Coros, da parte sua, non paga i contributi per gli ammortizzatori sociali. “Si tratta dello 0,5% dello stipendio lordo mensile – spiega Canavesi – di questo lo 0,365% lo deve versare il datore di lavoro e lo 0,125% il lavoratore. Su un lordo di 2.500 euro fanno 12 euro al mese”. Risultato: la coop li risparmia, ma il lavoratore non ha diritto alla cassa integrazione e “quando l’azienda ha problemi resta senza lavoro e con il culo per terra”, sintetizza il segretario del Cub. “Da noi questo aspetto del trattamento contributivo è disciplinato tramite regolamento interno approvato in assemblea, in possesso di tutti i soci-lavoratori e depositato presso la Direzione provinciale del lavoro – spiegano ancora da Coros – come previsto dal contratto nazionale”.

Il contratto, il punto è proprio quello.
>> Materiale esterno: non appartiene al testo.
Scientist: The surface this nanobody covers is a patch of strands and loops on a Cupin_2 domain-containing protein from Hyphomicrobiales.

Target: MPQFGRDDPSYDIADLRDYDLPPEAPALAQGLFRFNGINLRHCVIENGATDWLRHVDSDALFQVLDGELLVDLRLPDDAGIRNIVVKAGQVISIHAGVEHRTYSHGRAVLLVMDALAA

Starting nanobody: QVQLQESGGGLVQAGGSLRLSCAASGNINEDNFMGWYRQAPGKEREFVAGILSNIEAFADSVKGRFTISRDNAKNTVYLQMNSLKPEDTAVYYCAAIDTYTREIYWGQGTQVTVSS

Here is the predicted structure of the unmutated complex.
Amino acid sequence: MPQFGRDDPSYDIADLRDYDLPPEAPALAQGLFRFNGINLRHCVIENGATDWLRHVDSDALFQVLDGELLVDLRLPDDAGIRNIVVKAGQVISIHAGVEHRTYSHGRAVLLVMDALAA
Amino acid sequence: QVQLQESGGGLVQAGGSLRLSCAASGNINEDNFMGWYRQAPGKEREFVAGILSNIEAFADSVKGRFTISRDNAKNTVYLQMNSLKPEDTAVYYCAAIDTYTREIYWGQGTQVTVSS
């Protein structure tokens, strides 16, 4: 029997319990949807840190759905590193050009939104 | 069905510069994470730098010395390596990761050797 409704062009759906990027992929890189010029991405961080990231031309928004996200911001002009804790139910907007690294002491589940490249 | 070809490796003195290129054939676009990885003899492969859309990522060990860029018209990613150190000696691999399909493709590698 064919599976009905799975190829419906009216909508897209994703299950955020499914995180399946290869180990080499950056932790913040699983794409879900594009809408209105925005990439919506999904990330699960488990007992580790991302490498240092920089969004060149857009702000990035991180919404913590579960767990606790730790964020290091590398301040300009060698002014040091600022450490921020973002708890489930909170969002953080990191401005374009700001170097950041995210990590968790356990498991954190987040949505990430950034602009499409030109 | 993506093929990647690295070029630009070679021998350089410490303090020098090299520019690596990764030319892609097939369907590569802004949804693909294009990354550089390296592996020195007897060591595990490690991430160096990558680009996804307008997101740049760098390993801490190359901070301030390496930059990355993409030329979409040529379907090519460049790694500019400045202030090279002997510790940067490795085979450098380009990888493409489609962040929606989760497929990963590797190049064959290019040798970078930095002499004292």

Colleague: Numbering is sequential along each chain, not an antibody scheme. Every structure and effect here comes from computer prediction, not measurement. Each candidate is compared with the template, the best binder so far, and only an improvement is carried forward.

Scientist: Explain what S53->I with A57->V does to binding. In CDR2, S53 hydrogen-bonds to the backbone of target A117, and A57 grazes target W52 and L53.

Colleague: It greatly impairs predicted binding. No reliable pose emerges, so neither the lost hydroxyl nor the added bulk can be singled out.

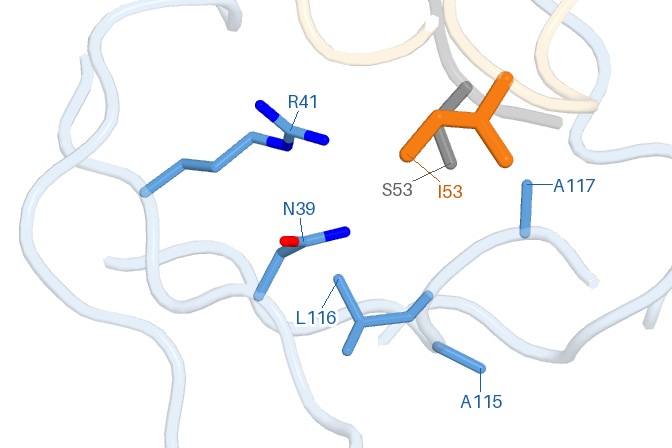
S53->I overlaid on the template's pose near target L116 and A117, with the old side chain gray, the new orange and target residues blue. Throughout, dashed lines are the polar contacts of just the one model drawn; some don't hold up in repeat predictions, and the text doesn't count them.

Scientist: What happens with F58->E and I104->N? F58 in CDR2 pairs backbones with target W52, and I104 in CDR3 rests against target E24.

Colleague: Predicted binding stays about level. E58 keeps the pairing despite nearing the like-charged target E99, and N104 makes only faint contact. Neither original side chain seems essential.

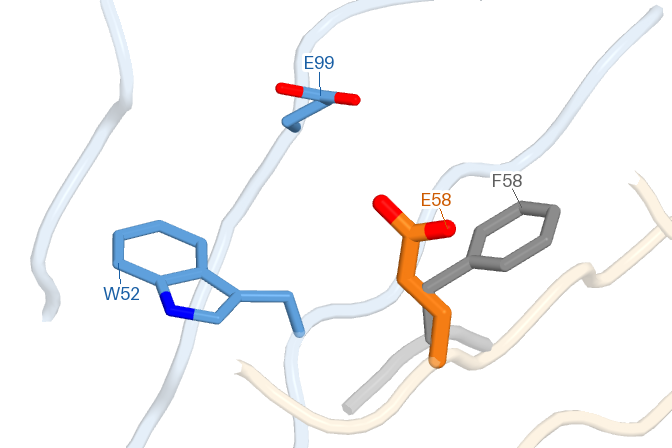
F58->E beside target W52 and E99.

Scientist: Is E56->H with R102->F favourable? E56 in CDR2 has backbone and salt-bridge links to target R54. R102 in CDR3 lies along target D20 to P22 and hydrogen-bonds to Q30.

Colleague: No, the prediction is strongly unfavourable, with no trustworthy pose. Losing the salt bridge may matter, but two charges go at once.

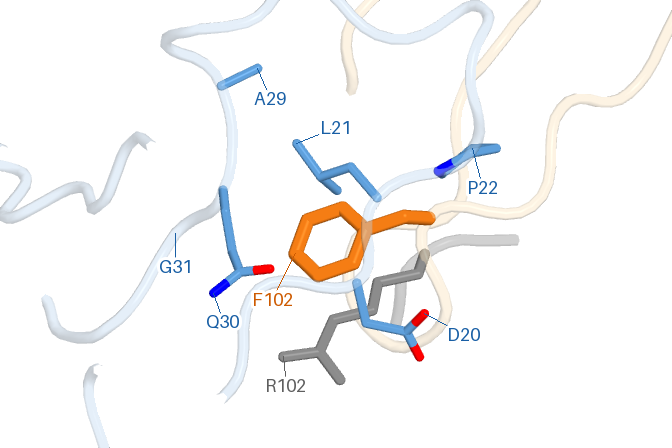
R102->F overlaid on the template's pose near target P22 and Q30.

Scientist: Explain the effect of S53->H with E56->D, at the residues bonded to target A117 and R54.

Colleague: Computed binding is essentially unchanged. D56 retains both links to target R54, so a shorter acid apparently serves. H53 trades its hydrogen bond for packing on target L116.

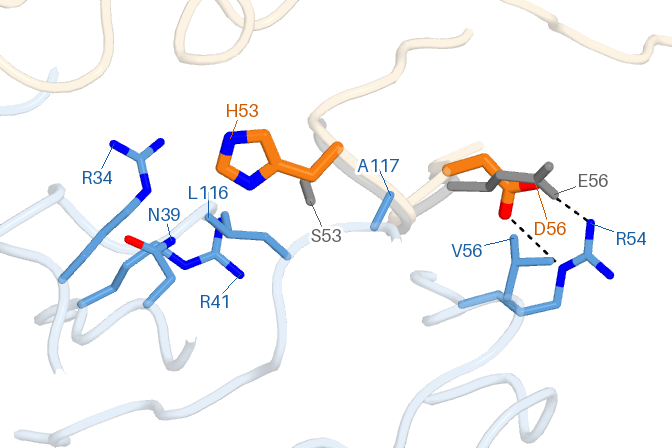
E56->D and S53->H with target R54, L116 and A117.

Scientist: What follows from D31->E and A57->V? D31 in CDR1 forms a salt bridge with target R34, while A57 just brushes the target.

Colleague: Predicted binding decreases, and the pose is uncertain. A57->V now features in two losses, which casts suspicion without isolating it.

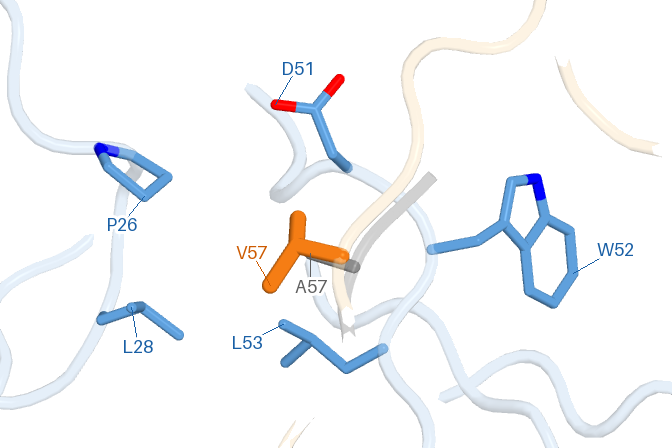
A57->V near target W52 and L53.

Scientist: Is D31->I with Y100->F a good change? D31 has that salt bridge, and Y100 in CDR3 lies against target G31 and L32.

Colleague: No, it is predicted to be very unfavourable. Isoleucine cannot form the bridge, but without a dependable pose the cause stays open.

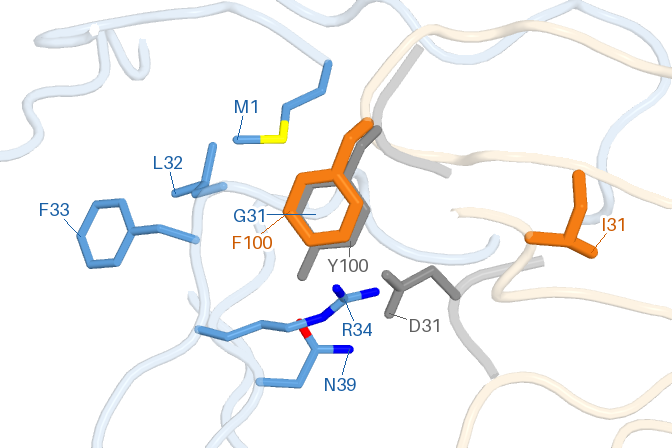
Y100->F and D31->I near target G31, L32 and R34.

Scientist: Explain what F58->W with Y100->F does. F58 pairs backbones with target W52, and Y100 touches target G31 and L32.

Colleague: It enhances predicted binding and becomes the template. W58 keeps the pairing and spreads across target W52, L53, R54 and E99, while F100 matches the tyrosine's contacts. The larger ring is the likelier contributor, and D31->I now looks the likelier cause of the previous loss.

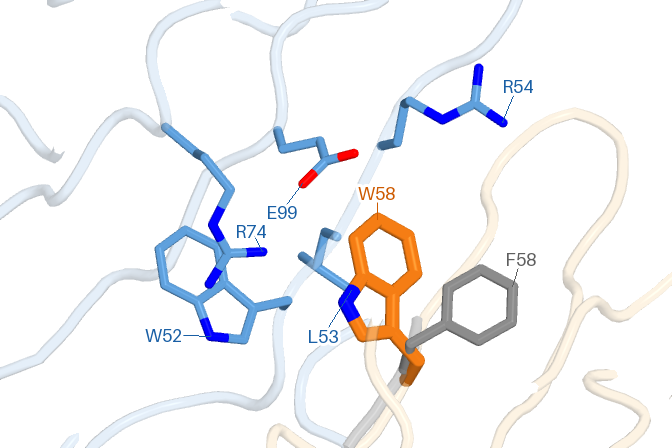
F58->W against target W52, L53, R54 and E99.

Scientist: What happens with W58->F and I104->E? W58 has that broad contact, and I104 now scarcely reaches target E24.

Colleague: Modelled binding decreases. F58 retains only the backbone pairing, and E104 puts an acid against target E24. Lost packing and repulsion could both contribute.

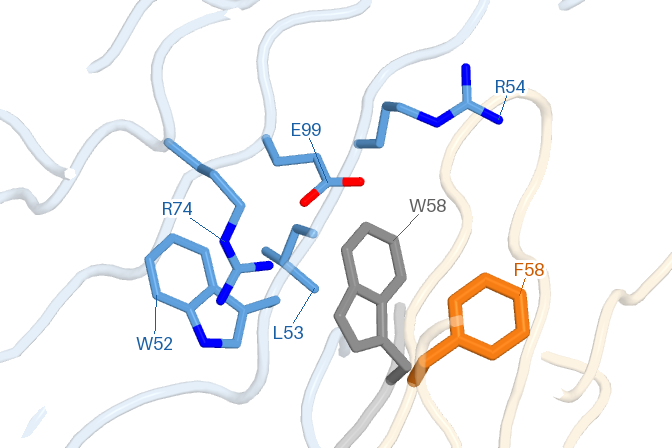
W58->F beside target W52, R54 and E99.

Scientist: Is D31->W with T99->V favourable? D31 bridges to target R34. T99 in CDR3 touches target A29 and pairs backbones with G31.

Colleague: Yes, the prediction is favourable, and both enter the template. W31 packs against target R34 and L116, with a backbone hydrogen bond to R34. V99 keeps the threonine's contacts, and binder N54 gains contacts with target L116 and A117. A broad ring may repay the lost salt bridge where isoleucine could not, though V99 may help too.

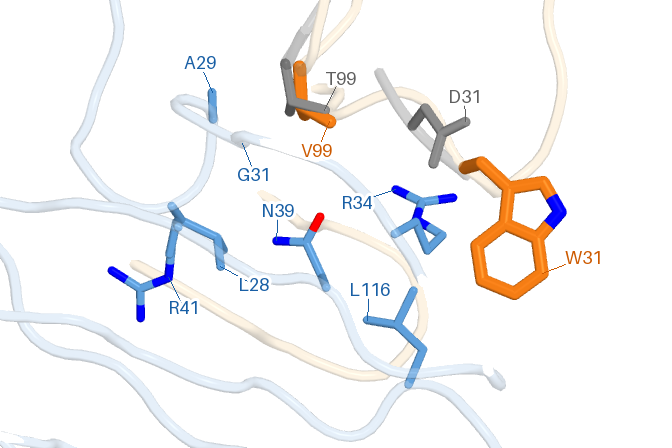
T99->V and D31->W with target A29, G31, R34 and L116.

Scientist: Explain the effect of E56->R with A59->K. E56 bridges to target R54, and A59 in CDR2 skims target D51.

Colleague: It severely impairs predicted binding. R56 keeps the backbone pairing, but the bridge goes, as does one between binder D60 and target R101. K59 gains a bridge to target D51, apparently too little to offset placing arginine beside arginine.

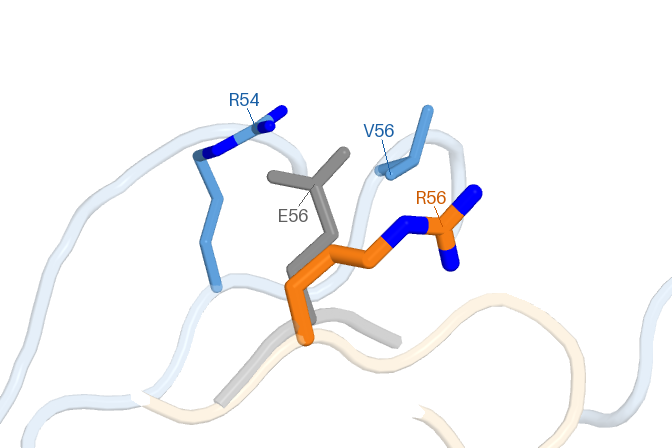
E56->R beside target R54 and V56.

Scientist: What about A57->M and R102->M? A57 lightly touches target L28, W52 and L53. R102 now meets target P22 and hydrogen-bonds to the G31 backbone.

Il “Trasporti e logistica” prevede un sezione speciale – la Parte Terza dedicata alla Cooperazione – la quale stabilisce che in materia di “Interruzioni, sospensioni di lavoro e recuperi” come recita l’articolo 23, le coop possano autoregolarsi e decidere in deroga allo stesso contratto. Quindi i soci-lavoratori di Coros si sono riuniti in assemblea e hanno votato un regolamento che prevede che la coop non paghi i contributi per la cassa integrazione, rischiando di restare da un giorno all’altro senza un minimo di paracadute nel caso in cui l’azienda fosse costretta a chiudere: “Questo perché molti di noi, specie gli stranieri – racconta un lavoratore – non conoscono il meccanismo e non sanno neanche cosa viene votato nelle assemblee”. “E nonostante le nostre denunce l’Enac non fa nulla“, conclude Canavesi. Misteri delle cooperative.